Our work will be influential in the design of future experiments both by proposing specific hypotheses for tanycyte function and by developing the tools necessary to rigorously link tanycyte signalling to behaviour. This has the potential to radically alter our understanding of how the brain controls energy balance and may suggest new ways to regulate appetite, and hence help to reduce the burden to society of obesity related illnesses.

The unremitting rise of obesity has led to intense study of the hypothalamic networks that are central to the regulation of energy balance. The study of these networks has concentrated almost exclusively on the roles of neurons. We have recently shown that hypothalamic tanycytes, cells at the interface between the ventricular cerebrospinal fluid and the brain parenchyma, respond to both neuron-derived and circulating agents that signal energy status and arousal. Other researchers have evidence that processes of tanycytes come into close contact with hypothalamic neurons. An active role for tanycytes in the hypothalamic network is highly plausible. We shall therefore: 1) develop methods to target optogenetic tools to tanycytes to allow selective activation of these cells; 2) establish whether tanycytes communicate directly to neurons; and 3) examine whether tanycyte-neuron communication is depends on metabolic state.

We shall develop a lentiviral construct that efficiently drives tanycyte specific expression of a channel rhodopsin (ChR2). The selectivity of expression and efficacy of activation will be verified with cultured cells and tissue. We shall then map activate tanycyte-neuron communication in brain slices. We shall activate tanycytes by optical methods that include use of our new optogenetic tools but also involve multiphoton flash photolysis methods to release intracellular calcium ions within single tanycytes, or uncage ATP next to single tanycytes. Neuronal responses will be assessed via calcium imaging and their identity determined through use of mice with genetically labelled populations of hypothalamic neurons (NPY and POMC). We shall use pharmacological methods and biosensing to identify the transmitters released by tanycytes and the receptors activated on the neurons. Finally we shall examine the whether tanycyte-neuron communication exhibits state-dependent plasticity and can be altered by prior fasting, or diet-induced obesity.

The most obvious non-academic beneficiaries of this research will be in the pharmaceutical sector. Given the explosion of obesity and obesity related illness including diabetes, considerable research and development effort is being devoted to ways to control appetite and feeding and restore autonomic regulation to metabolically compromised patients. A slightly less tangible impact will be on the awareness of clinicians, health professionals and clinician researchers of the role of the brain in the regulation of body weight, the potentially complex and diverse mechanisms involved, that these mechanisms can be studied experimentally and the resulting potential for exciting developments in patient treatment. Awareness in this sector is important for engendering enthusiasm and understanding that underpins the collaboration between clinicians and researchers that is vital for the success of future translational research. Basic scientists depend very much on convincing clinicians (under considerable work pressures of their own) of the value of for example sample collection for metabolite measurement, genotyping etc.

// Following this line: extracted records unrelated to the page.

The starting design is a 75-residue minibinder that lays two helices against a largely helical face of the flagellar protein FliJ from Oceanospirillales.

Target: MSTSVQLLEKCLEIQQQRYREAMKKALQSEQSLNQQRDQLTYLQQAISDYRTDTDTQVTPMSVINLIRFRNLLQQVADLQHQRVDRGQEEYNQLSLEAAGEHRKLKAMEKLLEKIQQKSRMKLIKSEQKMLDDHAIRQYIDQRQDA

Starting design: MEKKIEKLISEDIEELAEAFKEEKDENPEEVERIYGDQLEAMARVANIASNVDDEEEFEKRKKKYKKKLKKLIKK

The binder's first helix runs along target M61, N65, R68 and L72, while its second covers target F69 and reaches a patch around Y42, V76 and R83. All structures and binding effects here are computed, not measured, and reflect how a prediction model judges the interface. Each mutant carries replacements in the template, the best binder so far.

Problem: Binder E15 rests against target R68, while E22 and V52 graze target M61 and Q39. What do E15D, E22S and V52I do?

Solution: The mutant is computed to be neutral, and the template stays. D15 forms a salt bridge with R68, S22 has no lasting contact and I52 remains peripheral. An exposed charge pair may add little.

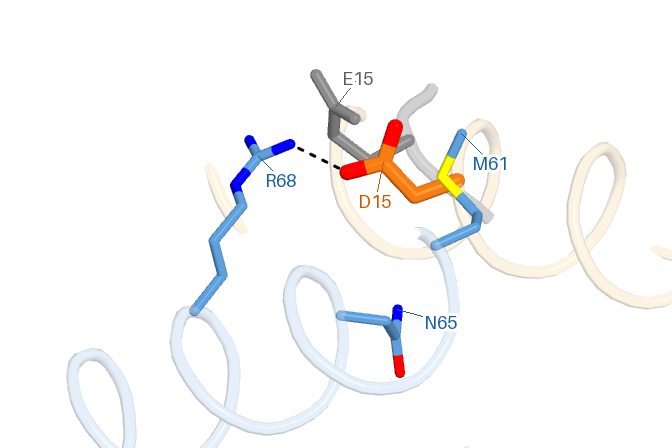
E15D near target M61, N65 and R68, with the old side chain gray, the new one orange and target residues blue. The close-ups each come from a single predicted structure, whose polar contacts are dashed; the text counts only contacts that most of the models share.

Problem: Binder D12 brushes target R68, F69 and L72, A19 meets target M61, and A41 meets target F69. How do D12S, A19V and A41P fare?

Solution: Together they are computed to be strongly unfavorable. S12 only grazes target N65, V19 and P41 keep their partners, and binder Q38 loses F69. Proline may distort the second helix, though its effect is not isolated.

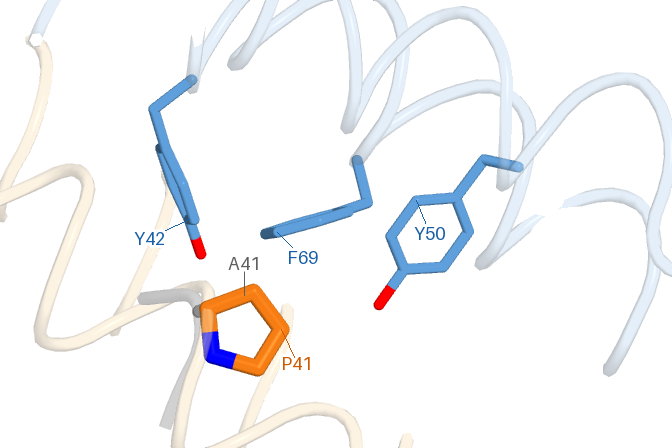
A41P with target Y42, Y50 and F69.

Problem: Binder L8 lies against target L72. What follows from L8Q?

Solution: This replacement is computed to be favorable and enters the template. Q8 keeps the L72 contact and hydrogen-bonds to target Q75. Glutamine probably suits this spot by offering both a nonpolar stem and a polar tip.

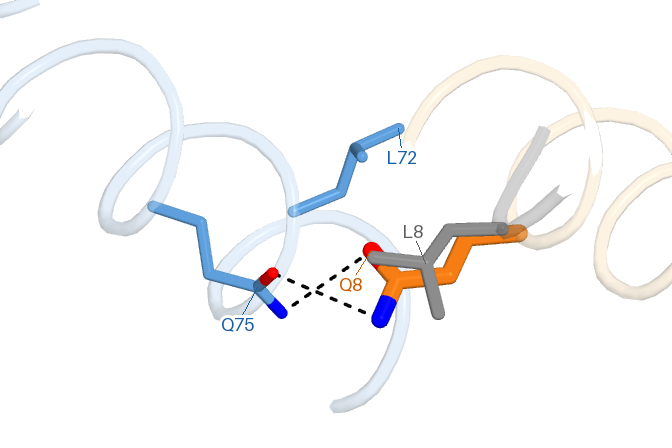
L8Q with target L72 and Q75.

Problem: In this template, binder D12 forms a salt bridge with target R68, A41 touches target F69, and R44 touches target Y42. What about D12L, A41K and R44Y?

It is unlikely that benefits and impact will arise quickly during the present project. However establishing the role of tanycytes in the hypothalamic networks has the potential to offer new ways to intervene and modify how these networks function. With luck this might offer a highly specific intervention by creating pharmaceutical tools to target specifically the tanycyte-neurons interaction to influence the body weight. This of course could only come through detailed knowledge of tanycyte signalling, how these cells influence neurons and the specific transmitters and receptors involved. A more immediate outcome is that we can establish our research and approach to studying the physiology of tanycyte-neuron interactions as being of sufficient interest to Pharma that we can start to collaborate with them. This may lead to significant impact in the longer term.